Gelgit olayı, deniz yüzeyinin devirli hareketleridir. Güneş veya ayın, su küreye yaptığı çekim etkisiyle, deniz düzeyinin bir çeşit yükselişi, bu devirli hareketlere sebep olur. Güneşle ay, birbirlerine yaklaşırlarsa , çekim etkileri daha çok güçlenir. Bunun sonucu olarak, gelgit olayı daha kuvvetle hissedilir. Dörtleme döneminde, yani güneşle ayın birbirlerinden 90 derece uzaklaştıkları zaman, gelgit olayı hiç hissedilmez. Bu deniz düzeyinin “ölü“ olduğu dönemdir.
Gelgit olayı, Dünya’nın çekim kuvveti ve Ay ile Güneş’in çekim kuvvetleri arasındaki etkileşimden kaynaklanır.
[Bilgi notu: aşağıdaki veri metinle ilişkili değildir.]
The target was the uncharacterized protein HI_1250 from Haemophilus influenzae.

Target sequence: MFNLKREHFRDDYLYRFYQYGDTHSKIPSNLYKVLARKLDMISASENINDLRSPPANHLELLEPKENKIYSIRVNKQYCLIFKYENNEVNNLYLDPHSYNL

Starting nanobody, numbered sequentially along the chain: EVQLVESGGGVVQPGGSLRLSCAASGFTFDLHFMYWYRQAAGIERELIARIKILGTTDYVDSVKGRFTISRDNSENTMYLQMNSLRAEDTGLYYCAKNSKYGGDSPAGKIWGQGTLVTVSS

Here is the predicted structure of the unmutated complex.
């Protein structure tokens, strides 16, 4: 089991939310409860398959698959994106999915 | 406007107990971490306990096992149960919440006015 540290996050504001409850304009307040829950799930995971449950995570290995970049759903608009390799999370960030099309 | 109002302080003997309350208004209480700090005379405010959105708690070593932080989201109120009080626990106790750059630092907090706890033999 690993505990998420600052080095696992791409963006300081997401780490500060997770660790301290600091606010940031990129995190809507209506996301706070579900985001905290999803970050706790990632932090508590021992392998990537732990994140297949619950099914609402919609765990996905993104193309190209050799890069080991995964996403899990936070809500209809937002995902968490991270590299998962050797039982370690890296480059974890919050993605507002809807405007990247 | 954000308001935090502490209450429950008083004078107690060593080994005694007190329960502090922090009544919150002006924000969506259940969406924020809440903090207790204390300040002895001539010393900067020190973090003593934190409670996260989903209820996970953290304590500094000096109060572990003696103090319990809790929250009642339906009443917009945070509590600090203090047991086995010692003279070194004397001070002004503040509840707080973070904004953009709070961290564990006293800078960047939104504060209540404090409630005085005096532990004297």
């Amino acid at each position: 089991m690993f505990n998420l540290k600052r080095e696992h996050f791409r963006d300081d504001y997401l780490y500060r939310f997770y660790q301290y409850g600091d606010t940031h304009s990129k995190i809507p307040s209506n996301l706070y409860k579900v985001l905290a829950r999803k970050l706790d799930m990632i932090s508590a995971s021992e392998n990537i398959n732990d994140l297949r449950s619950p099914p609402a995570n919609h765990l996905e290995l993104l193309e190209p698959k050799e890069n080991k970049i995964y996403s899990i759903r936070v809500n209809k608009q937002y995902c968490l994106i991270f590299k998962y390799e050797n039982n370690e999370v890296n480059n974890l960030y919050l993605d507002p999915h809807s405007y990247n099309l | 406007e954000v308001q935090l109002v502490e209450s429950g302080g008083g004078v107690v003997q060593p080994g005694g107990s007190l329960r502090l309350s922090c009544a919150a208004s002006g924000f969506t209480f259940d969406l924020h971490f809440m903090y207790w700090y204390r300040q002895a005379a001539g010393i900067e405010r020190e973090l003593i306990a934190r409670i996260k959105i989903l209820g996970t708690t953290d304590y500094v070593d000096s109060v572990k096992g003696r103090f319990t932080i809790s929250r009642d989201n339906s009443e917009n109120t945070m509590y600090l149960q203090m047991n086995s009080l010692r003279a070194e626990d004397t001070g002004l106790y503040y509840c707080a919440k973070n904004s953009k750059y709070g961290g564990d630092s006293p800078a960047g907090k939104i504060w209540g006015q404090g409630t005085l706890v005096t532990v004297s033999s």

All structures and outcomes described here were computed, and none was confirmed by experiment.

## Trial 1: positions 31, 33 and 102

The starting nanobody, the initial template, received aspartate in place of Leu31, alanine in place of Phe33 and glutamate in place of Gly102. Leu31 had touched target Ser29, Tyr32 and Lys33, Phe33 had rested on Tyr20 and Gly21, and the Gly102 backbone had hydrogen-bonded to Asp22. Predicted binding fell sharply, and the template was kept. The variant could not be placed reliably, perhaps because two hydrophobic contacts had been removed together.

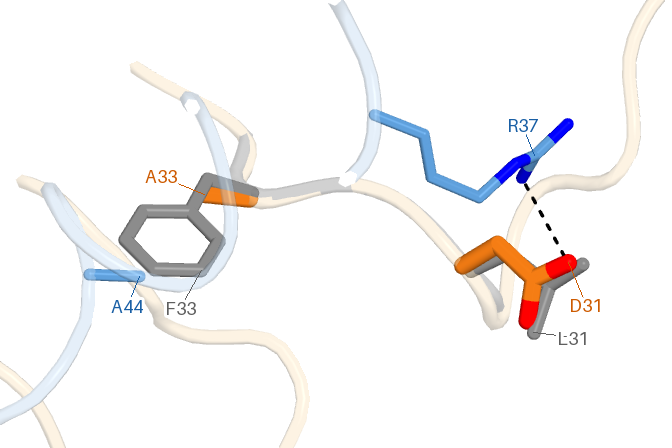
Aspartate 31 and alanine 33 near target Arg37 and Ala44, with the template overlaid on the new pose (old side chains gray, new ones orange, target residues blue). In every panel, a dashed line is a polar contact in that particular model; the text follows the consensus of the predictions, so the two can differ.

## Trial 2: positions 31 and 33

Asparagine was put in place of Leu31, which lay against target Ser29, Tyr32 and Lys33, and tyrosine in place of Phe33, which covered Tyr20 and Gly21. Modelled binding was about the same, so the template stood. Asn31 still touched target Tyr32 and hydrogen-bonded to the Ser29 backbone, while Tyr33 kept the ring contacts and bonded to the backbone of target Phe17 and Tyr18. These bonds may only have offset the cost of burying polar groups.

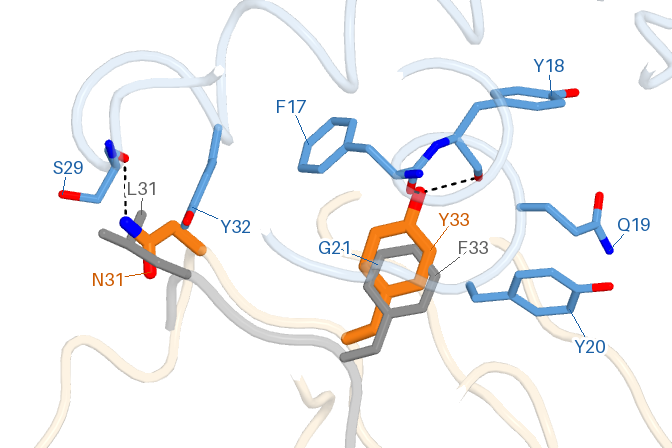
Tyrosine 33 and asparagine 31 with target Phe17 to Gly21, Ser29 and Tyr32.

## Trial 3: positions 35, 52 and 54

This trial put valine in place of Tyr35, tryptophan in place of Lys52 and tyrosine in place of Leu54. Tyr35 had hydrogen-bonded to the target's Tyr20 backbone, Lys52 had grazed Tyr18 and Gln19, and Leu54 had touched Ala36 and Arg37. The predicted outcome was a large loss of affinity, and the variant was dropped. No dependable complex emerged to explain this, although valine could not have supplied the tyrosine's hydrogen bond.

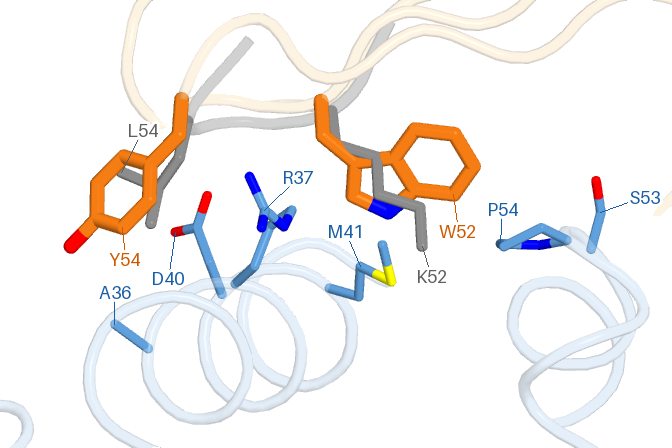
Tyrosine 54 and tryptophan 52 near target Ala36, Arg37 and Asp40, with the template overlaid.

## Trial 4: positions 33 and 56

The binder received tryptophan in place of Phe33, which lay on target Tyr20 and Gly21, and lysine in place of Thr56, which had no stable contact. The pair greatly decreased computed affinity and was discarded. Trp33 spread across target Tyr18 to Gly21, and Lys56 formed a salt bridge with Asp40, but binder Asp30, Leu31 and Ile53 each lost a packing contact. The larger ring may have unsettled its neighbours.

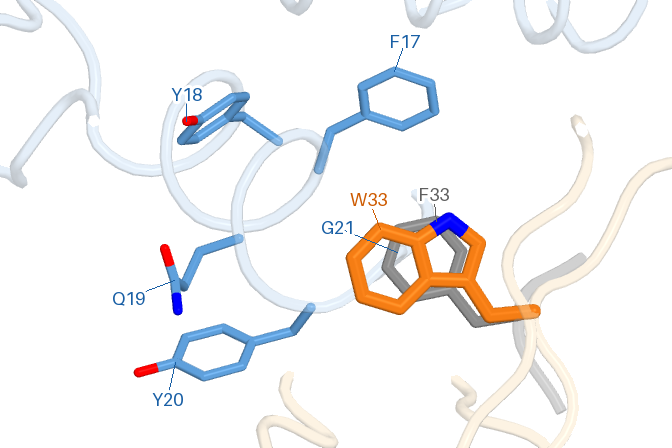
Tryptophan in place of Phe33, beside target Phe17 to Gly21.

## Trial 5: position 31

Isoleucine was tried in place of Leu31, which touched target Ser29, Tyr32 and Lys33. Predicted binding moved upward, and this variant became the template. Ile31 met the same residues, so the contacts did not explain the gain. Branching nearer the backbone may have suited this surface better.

Ay, yakın olduğu için Dünya üzerindeki en güçlü çekim kuvvetine sahip doğal uydumuzdur. Ay’ın çekim kuvveti, Dünya’nın yüzeyindeki su kütlesini de etkiler. Ay’ın çekim kuvveti tarafından çekilen su, Dünya’nın çekim kuvveti ile denge halindedir. Bu nedenle, Ay’ın konumu, Dünya üzerindeki su seviyesini etkiler ve deniz seviyesinde belirgin bir değişikliğe neden olur. Bu değişikliğe gelgit denir.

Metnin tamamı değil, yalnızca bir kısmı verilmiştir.